> Aim of the exercise:
Report the lines of the data below that contain the string "close".

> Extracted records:

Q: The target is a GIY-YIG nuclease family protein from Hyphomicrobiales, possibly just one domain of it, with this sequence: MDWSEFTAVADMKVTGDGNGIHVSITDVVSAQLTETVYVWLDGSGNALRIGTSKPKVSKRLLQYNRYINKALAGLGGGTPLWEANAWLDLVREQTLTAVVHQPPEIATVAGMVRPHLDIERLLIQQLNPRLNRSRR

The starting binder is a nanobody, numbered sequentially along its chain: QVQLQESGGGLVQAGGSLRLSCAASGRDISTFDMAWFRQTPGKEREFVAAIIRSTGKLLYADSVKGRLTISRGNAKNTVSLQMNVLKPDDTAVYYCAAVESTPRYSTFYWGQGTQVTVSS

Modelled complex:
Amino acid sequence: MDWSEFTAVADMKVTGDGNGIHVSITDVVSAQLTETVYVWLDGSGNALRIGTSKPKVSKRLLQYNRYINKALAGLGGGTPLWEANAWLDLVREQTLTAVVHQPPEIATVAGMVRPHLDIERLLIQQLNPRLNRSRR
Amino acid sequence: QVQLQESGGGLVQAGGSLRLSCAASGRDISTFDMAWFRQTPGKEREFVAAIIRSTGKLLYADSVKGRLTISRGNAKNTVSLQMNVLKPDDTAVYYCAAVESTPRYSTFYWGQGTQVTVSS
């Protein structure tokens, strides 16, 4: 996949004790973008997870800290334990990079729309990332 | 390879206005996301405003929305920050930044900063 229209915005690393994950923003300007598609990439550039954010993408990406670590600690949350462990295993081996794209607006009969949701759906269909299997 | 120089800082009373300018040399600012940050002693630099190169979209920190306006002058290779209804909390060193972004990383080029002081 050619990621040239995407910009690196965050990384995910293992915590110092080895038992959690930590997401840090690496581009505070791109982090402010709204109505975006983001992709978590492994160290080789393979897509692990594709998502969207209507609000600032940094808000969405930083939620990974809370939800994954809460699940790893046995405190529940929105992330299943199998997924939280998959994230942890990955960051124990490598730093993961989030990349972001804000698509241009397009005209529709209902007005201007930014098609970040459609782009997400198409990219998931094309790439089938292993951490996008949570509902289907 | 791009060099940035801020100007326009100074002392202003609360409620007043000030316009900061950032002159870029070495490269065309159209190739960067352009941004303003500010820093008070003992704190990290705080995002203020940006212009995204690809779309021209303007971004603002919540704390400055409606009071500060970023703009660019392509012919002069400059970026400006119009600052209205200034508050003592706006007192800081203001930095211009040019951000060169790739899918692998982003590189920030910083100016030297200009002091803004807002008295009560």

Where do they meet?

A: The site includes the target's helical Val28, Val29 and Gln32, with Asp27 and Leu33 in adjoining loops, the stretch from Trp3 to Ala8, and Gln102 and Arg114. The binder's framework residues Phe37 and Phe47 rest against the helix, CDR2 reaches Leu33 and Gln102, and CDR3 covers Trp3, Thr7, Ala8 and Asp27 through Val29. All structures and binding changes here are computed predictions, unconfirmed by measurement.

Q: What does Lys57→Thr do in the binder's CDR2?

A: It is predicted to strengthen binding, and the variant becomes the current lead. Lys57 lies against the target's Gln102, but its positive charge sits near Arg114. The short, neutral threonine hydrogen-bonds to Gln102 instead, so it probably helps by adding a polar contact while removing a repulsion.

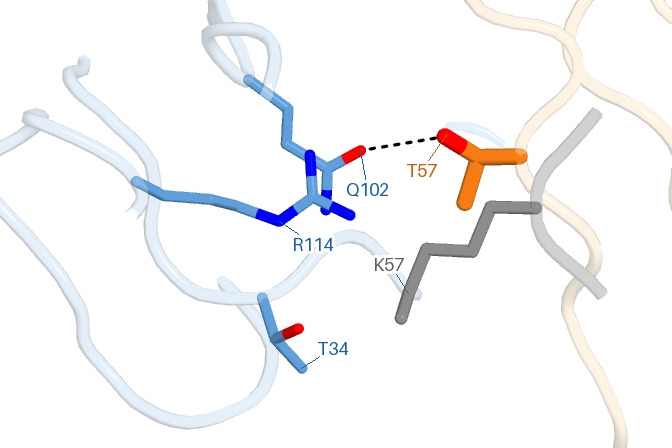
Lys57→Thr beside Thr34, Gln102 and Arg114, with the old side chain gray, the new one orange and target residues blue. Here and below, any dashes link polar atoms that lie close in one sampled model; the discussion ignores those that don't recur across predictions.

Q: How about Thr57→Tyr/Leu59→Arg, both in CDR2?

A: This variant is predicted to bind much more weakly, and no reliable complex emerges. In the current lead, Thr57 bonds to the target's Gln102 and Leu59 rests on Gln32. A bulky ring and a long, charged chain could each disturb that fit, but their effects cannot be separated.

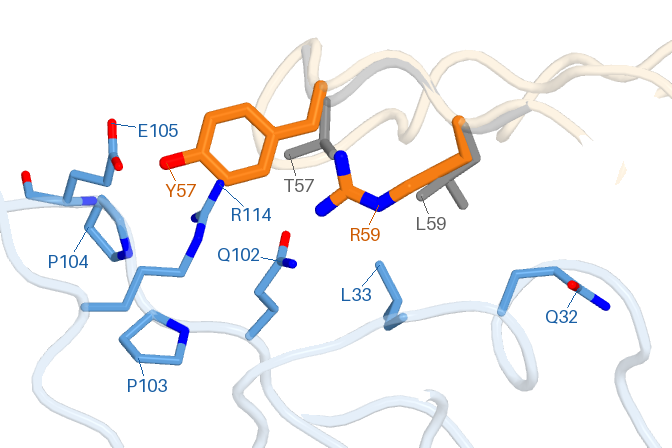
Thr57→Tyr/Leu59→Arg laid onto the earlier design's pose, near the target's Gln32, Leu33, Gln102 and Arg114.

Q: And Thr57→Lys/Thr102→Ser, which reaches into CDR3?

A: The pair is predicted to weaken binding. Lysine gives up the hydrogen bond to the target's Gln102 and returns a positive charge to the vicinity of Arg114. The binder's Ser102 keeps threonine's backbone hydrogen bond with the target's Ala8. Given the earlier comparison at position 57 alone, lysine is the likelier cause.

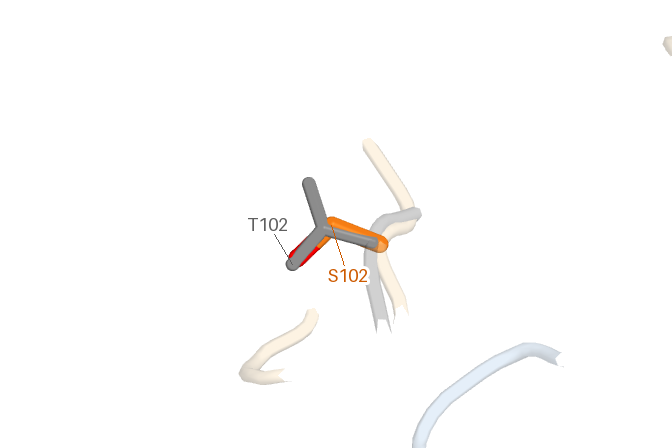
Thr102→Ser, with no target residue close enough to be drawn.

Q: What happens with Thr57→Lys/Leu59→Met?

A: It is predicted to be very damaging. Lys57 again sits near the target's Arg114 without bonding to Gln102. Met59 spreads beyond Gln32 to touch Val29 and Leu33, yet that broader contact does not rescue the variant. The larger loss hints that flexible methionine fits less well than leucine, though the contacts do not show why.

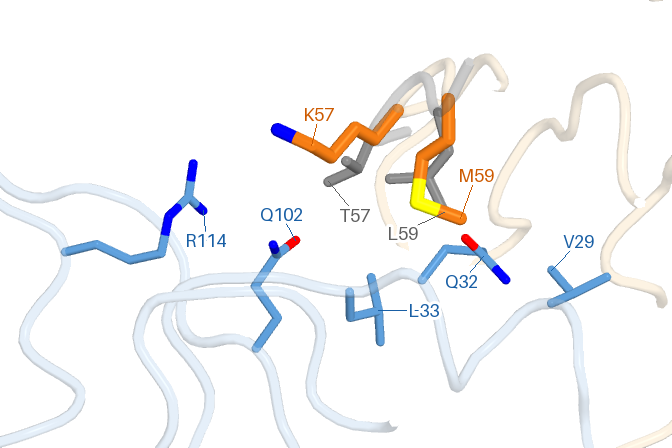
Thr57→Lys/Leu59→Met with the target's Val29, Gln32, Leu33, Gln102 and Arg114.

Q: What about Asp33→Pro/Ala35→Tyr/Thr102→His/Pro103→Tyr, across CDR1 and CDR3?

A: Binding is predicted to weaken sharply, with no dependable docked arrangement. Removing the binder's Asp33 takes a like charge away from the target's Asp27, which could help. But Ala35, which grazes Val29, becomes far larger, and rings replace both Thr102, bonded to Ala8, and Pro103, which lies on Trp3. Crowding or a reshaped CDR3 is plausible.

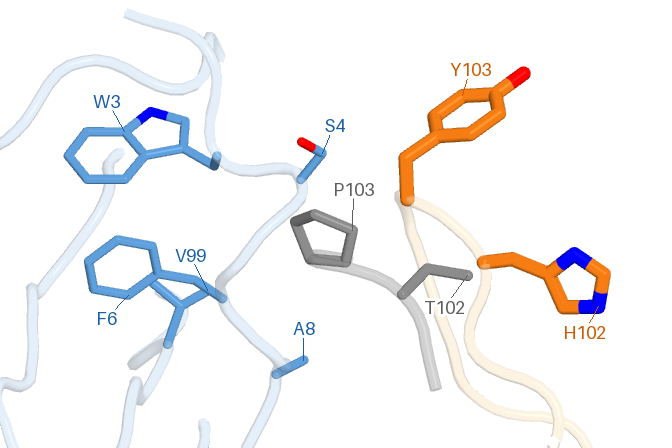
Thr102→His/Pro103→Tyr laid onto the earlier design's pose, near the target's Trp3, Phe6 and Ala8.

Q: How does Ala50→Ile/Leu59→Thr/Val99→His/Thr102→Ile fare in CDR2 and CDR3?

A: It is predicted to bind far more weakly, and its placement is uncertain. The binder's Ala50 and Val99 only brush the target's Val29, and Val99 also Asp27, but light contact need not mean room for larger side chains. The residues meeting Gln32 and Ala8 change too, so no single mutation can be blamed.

> Exercise output:
Lys57→Thr beside Thr34, Gln102 and Arg114, with the old side chain gray, the new one orange and target residues blue. Here and below, any dashes link polar atoms that lie close in one sampled model; the discussion ignores those that don't recur across predictions.
Thr102→Ser, with no target residue close enough to be drawn.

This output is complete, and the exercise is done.